L’hybridation se positionne comme le principal prolongateur de vie du moteur thermique. En couplant un bloc essence optimisé à une batterie de faible capacité (souvent entre 1 et 2 kWh chez Geely, non rechargeable) et à un moteur électrique, les constructeurs parviennent à réduire drastiquement la consommation sans imposer la contrainte de la recharge. C’est une réponse pragmatique à une demande persistante de véhicules abordables et polyvalents, et une manière pour l’Asie de défier l’hégémonie historique de Toyota sur ce segment. La technologie automobile se diversifie pour s’adapter à une clientèle mondiale hétérogène et exigeante en matière d’économie d’énergie.
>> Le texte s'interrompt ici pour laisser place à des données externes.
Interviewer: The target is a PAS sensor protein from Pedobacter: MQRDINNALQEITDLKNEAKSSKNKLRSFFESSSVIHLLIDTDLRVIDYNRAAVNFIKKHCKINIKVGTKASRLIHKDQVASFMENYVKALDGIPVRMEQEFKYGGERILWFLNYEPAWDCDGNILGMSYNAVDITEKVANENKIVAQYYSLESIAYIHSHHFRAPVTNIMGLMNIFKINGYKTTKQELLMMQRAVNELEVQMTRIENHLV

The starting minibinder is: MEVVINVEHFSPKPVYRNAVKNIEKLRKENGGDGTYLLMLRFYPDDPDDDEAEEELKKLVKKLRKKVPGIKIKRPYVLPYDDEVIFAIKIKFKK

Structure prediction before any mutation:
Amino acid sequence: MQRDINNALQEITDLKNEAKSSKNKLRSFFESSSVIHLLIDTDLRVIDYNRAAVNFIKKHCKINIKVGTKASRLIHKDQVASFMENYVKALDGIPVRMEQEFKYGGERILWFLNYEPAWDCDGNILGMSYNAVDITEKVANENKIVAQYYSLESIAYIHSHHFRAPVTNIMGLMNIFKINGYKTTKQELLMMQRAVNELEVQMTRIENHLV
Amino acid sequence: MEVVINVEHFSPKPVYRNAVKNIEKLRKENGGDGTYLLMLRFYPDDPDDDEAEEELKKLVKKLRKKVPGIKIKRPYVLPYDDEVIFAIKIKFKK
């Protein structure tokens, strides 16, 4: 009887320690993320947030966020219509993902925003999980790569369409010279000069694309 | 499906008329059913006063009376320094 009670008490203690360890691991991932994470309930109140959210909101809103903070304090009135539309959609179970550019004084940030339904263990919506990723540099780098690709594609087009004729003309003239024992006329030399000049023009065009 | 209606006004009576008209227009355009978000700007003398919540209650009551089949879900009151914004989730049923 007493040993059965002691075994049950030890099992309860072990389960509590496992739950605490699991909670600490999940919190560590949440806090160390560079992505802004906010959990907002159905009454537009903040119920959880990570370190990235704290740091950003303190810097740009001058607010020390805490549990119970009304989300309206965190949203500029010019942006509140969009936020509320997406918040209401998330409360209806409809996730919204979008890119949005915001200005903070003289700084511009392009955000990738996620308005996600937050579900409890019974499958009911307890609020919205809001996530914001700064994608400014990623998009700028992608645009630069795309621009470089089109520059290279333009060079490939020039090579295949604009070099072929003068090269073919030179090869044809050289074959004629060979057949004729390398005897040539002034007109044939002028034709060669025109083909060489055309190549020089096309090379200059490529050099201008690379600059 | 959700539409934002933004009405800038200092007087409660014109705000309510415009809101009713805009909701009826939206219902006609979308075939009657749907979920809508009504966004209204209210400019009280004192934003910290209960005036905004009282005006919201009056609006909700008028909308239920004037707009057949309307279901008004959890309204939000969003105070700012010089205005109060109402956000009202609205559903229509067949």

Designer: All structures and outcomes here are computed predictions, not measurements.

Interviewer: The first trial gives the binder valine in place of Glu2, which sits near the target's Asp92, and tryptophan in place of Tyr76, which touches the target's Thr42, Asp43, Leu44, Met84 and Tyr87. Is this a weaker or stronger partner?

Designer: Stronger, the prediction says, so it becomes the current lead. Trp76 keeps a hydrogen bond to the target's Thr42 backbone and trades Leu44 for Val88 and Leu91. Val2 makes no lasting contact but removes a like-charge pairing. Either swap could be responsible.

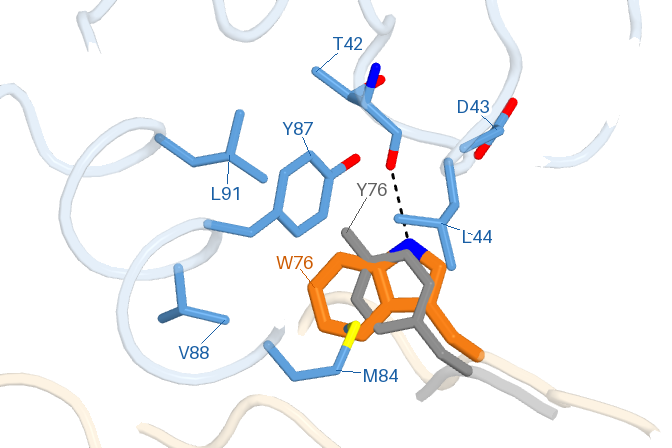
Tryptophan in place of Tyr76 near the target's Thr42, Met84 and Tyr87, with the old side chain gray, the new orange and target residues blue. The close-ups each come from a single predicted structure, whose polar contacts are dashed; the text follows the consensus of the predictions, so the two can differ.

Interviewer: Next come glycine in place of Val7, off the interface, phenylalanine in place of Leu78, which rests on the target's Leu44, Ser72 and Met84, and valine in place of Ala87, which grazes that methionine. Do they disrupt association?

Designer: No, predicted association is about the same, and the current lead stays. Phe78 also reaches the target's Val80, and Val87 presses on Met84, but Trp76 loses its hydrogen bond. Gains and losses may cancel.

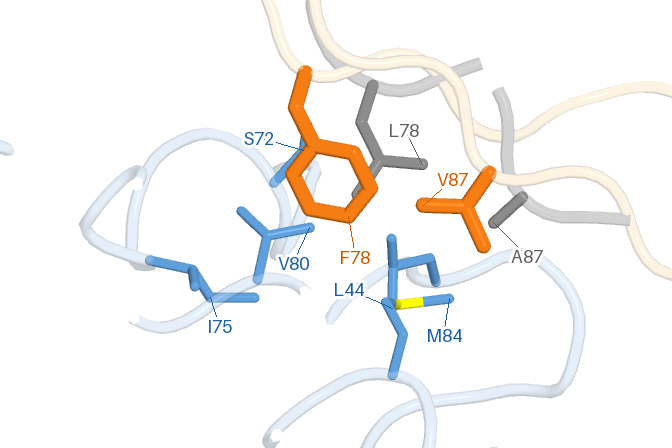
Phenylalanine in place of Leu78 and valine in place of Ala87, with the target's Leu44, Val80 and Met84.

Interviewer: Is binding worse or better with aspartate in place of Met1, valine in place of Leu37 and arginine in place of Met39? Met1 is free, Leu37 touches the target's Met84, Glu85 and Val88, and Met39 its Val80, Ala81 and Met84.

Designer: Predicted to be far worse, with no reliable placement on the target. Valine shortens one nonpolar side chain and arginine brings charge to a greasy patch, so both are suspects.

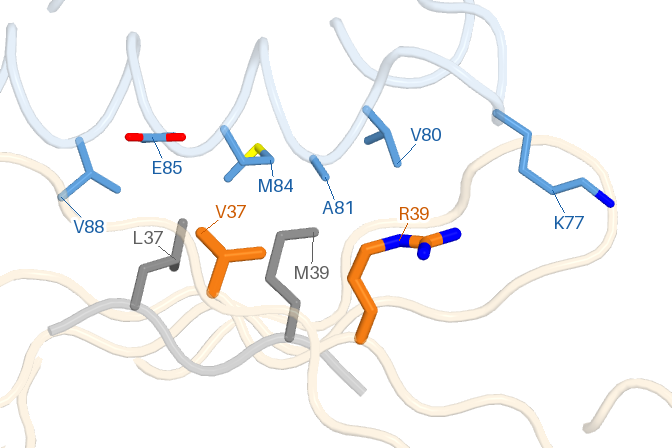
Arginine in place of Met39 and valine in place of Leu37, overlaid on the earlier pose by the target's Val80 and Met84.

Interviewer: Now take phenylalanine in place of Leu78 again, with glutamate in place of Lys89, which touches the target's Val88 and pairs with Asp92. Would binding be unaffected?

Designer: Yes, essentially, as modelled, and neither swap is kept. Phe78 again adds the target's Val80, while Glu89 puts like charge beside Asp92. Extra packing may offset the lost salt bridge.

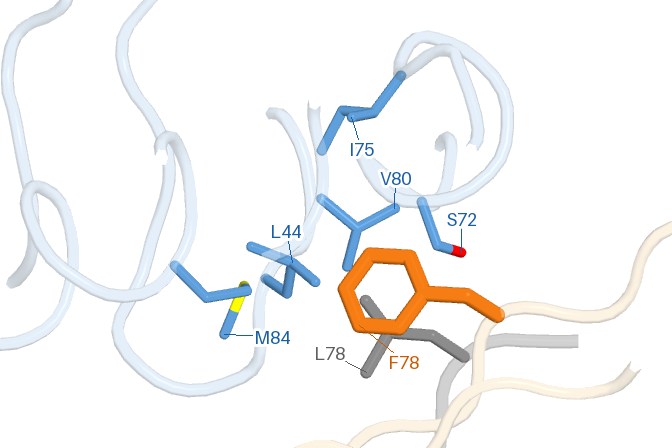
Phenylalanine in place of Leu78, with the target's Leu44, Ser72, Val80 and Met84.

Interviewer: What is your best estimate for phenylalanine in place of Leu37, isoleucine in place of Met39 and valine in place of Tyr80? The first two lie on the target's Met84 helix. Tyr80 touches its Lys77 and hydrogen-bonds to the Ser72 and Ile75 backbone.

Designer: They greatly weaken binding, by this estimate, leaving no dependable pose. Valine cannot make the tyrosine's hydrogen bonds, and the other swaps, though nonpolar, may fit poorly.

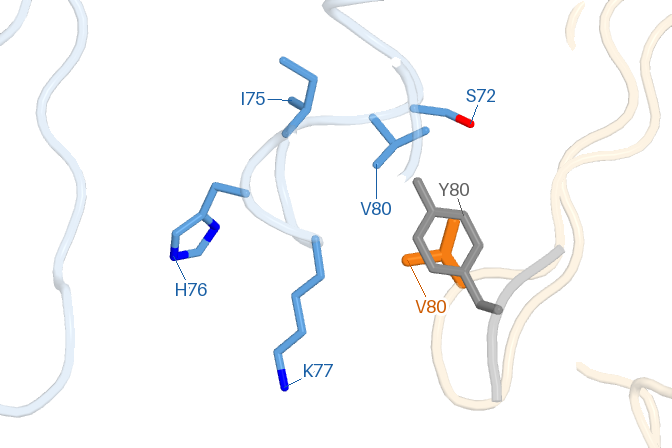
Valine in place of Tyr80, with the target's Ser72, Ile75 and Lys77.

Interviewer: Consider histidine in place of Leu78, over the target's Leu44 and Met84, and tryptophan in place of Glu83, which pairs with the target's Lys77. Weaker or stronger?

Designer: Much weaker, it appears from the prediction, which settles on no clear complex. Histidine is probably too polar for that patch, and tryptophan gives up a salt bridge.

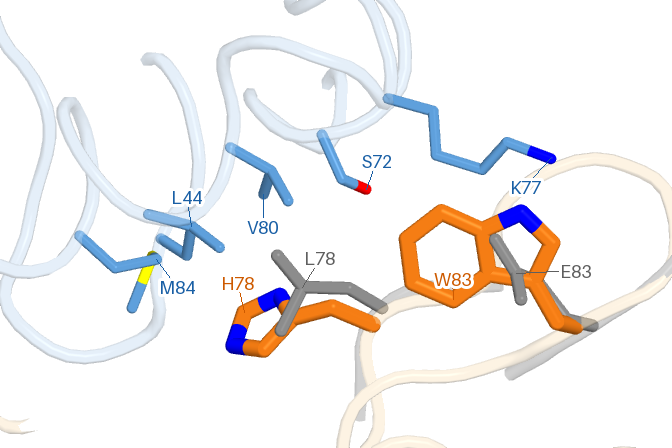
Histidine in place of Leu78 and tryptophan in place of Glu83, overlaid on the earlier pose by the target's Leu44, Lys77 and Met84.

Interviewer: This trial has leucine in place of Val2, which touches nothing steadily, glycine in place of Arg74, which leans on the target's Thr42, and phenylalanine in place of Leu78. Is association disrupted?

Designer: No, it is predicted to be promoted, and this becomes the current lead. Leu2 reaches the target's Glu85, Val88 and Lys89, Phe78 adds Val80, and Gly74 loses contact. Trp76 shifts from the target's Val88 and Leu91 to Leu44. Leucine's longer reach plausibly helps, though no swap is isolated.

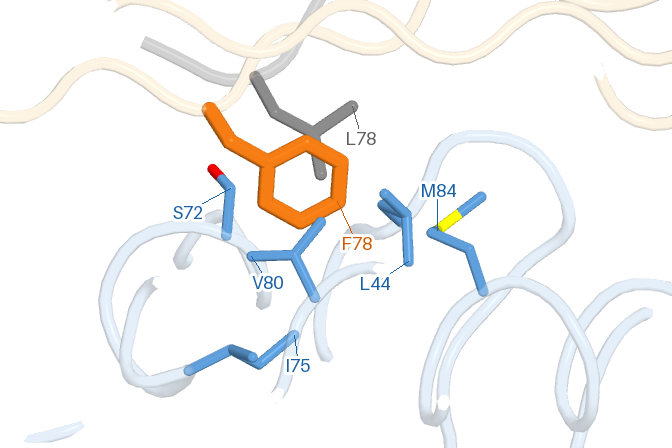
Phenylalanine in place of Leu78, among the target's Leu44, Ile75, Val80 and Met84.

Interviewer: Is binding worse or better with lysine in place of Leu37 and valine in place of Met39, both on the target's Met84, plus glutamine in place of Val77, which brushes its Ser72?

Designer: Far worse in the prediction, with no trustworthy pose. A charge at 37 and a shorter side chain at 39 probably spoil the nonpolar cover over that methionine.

Malgré ces avancées, il est crucial de rappeler que la hiérarchie énergétique globale reste inchangée : un moteur électrique pur demeure intrinsèquement plus efficient qu’un moteur thermique, même le plus sophistiqué. Cependant, ces innovations prouvent que le thermique a encore des cartes à jouer, notamment pour les régions du monde où l’infrastructure de recharge n’est pas encore mature ou pour les consommateurs privilégiant la simplicité d’usage. Tant qu’une demande existera pour des véhicules non rechargeables, accessibles et sobres, la performance moteur hybride continuera son chemin, prouvant que ce n’est pas encore l’heure de lui faire ses adieux définitifs. Le moteur thermique, avec ses véhicules thermiques entrant en résistance, montre une résilience remarquable, transformant la menace en opportunité d’un développement durable inattendu.